I rented Machine Gun Preacher last night and was left with a disquieting question. (disclaimer: this movie is rated R for violence and language) Am I doing enough for God? Now, as a life-long believer, I know that is such a terrible question to ask. The Christian walk is not about doing…it is about a relationship with Jesus. But is my relationship deep enough to where I am actively pursuing His work around me?
If God is all about His mission in this world – to bring people into relationship with Him – then how am I participating in that mission?
My answer is lamentable. Not much. Yes, I am a preacher’s wife, but what have I been doing other than going to church every Sunday, sing in the Praise Team, help out occasionally in children’s class, and support my husband?
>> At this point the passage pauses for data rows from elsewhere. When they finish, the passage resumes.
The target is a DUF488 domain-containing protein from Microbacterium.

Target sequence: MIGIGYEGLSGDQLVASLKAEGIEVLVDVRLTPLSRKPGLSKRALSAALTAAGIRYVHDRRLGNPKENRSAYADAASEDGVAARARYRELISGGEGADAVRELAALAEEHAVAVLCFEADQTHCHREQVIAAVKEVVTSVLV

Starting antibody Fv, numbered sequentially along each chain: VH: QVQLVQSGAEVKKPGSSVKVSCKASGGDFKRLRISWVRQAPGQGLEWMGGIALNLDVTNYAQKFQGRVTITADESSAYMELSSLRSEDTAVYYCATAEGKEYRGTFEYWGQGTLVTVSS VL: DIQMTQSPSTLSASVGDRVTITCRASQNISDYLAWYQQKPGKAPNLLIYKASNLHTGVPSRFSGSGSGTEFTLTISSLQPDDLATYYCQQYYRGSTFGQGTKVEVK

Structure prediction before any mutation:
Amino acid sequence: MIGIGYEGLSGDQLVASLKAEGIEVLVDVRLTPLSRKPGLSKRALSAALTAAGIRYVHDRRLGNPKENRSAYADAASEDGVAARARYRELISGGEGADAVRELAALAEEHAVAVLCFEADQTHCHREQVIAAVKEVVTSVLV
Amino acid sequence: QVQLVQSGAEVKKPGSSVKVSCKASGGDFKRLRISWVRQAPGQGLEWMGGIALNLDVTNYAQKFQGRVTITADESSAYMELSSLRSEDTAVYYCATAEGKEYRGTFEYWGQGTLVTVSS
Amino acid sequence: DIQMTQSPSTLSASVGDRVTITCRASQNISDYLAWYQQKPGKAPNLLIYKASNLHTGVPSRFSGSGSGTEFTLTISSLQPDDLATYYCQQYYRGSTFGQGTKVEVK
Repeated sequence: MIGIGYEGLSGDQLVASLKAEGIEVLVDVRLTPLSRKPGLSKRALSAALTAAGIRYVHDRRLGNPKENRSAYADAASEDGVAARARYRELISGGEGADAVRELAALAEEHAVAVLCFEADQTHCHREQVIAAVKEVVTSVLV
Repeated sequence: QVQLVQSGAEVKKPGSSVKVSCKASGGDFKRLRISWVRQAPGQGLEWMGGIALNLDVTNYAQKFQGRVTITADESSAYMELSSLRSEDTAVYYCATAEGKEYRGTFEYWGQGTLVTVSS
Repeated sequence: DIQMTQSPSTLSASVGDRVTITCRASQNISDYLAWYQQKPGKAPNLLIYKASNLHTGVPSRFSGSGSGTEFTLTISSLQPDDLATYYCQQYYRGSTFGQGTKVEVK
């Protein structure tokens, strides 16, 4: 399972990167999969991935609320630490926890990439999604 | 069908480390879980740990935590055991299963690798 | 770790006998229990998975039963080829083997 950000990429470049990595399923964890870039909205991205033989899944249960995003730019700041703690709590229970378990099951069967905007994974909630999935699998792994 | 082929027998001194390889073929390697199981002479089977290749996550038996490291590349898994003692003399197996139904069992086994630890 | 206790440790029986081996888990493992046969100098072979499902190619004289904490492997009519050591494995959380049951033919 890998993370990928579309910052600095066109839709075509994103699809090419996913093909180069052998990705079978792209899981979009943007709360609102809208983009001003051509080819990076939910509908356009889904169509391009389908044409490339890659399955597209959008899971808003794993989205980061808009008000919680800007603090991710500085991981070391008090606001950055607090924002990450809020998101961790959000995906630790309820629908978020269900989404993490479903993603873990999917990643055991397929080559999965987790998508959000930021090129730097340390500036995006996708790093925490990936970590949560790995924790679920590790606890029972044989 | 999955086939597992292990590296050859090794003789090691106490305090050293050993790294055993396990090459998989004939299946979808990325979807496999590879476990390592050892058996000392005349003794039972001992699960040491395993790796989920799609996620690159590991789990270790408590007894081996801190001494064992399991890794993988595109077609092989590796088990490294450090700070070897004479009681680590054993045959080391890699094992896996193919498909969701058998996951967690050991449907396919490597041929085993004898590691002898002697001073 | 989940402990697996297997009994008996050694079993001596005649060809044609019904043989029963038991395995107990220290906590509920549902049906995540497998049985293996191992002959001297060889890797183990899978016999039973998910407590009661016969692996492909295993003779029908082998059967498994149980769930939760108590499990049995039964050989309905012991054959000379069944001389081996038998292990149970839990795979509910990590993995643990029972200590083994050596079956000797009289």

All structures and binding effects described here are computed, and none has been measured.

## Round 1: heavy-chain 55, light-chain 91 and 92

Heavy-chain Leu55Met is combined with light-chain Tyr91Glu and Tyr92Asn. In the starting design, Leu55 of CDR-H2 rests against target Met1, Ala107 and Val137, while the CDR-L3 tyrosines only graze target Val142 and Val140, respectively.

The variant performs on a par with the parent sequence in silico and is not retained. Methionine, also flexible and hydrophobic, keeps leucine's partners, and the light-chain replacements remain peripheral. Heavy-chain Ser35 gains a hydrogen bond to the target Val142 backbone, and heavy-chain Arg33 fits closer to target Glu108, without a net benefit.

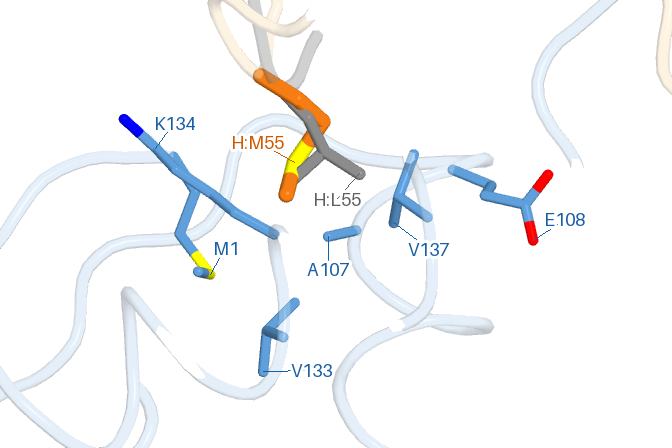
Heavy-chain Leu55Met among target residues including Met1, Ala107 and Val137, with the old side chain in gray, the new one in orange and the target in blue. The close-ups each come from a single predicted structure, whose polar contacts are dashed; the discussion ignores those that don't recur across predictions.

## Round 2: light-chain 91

Nothing. I quit having people in my home because I live so far away from church. I don’t visit others now that I work full time. I haven’t organized anything because, well, I work and am tired.
As for bringing people into relationship with Jesus? Nope.
In the movie Machine Gun Preacher, the main character, Sam, went on a mission trip to Uganda to work on constructing buildings for the people there. When he went to Sudan and saw that mass of orphans there, he was moved to help. He saw the need in front of him and he acted upon it.
So often my eyes are clouded by all the stuff in life that keeps me busy…to the point that I forget that my life should revolve around Jesus. I want to see clearly. I want to see where God is working and join Him in His work.
Not that I have to be doing something big or great, but I want to be His hands, His mouth, His embrace wherever needed. I want others to experience Jesus when they are around me. I want them to taste and see that He is good.
Am I doing enough? Probably not. But I do have Jesus in my heart and He will work His will in me if I let Him.
Have an awesome weekend!
p.s. I lost 1 pound last night at weigh in!!! Finally! I’ve either stayed the same or gained a little the past month…grrrr.